Hal itu seperti diungkap Koordinator Koordinator bidang Riset dan Mobilisasi KontraS, Rivanlee Anandar di Jakarta, mengutip Antara, Selasa.

Namun menurut Rivaenlee, dua aktivis HAM itu menolak dijemput dan dibawa oleh polisi, karena keduanya akan datang langsung ke Polda Metro Jaya, Jakarta, pada pukul 11.00 WIB.

Setidaknya ada empat sampai lima polisi yang datang ke kediaman dua aktivis itu pada pagi ini. Setelah keduanya menolak dijemput, ada satu mobil yang siaga di dekat kediaman Fatia dan Haris, sebut Rivanlee dalam pesan tertulisnya yang diterima di Jakarta.

Dalam kesempatan yang sama, Rivanlee turut meminta dukungan publik agar upaya kriminalisasi terhadap dua aktivis HAM itu berhenti.

“Kami memohon dukungan agar upaya kriminalisasi ini bisa berhenti.
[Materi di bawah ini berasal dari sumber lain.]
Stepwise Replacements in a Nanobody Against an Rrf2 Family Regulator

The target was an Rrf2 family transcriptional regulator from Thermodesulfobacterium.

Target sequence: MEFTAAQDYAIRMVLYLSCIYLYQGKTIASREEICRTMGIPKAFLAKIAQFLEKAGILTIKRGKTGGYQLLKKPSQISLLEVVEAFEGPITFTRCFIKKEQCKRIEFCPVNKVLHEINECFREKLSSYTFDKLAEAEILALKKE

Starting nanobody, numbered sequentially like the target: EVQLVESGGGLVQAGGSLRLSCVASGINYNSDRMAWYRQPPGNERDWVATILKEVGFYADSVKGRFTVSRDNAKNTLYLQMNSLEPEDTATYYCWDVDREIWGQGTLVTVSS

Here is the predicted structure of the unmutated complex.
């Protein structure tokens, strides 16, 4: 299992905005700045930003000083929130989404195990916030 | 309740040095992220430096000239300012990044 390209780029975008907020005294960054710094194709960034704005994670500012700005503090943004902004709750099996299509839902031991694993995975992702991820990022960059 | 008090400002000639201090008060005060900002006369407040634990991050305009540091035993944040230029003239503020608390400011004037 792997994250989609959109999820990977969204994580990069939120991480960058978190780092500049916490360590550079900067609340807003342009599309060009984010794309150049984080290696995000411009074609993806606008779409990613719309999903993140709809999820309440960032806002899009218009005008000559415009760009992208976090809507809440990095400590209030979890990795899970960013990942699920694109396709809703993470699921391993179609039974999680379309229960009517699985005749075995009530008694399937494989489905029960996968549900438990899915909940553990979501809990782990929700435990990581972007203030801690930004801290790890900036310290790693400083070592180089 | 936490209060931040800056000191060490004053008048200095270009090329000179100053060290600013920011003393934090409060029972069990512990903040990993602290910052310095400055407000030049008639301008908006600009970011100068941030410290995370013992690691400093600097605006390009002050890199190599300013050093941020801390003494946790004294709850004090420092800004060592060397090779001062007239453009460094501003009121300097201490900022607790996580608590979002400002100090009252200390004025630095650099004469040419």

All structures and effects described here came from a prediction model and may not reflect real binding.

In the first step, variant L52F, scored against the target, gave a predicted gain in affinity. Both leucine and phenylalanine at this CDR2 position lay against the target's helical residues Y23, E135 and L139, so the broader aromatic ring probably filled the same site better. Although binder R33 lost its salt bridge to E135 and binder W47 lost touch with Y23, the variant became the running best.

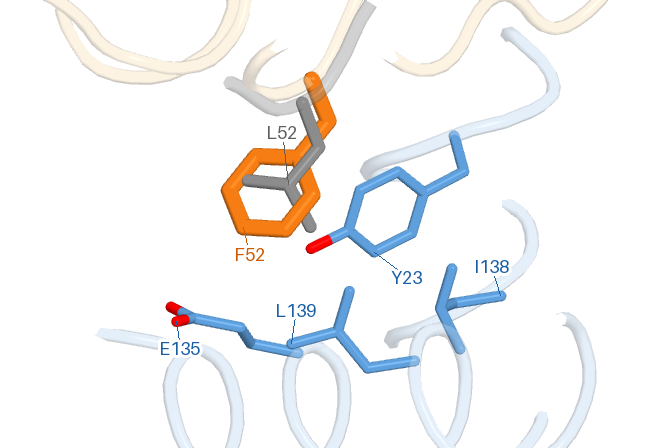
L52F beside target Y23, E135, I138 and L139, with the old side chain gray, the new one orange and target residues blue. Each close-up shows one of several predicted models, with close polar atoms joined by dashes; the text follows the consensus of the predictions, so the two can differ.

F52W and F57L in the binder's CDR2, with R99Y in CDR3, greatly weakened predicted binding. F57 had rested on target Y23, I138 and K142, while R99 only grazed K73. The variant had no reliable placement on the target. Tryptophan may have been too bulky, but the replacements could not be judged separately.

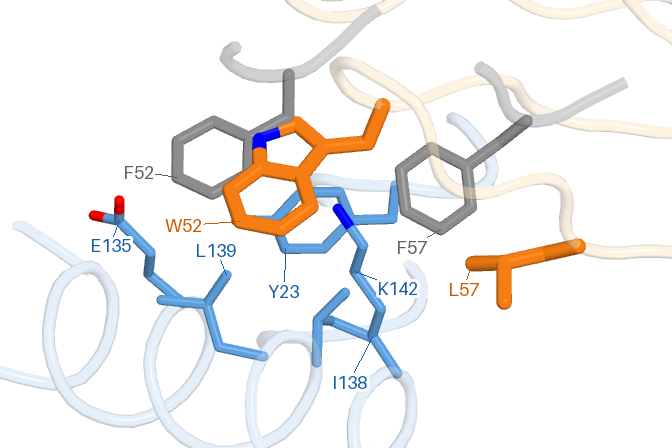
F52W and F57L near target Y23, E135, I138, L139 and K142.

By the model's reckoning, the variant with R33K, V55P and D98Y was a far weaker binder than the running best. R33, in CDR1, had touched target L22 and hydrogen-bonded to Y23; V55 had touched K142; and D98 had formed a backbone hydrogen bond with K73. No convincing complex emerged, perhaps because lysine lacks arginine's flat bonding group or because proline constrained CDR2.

Mari kawal bersama upaya pembungkaman kebebasan berekspresi ini,” ucap dia.

Sejauh ini, Polda Metro Jaya belum memberi keterangan resmi terkait penjemputan Fatia dan Haris.

Video Lord Luhut

Luhut B Pandjaitan
Menteri Kordinator Bidang Kemaritiman dan Investasi, Luhut Binsar Pandjaitan. | Foto: Dok Sekretariat Kabinet

Dua aktivis itu pada tahun lalu dilaporkan oleh Menteri Koordinator Bidang Maritim dan Investasi Luhut Binsar Pandjaitan ke Polda Metro Jaya atas dugaan pencemaran nama baik.

Laporan itu telah diterima oleh Polda dan terdaftar pada nomor STTLP/B/4702/IX/2021/SPKT/POLDA METRO JAYA.

Laporan itu dibuat oleh Luhut melalui kuasa hukumnya setelah beredar video berjudul “Ada Lord Luhut di Balik Relasi Ekonomi-Ops Militer Intan Jaya” yang diunggah melalui akun YouTube milik Haris Azhar.

Dalam tayangan itu, Fatia dan Haris membahas laporan sejumlah organisasi termasuk KontraS tentang bisnis para pejabat atau purnawirawan TNI di balik bisnis tambang emas atau rencana eksploitasi wilayah Intan Jaya, Papua. (*)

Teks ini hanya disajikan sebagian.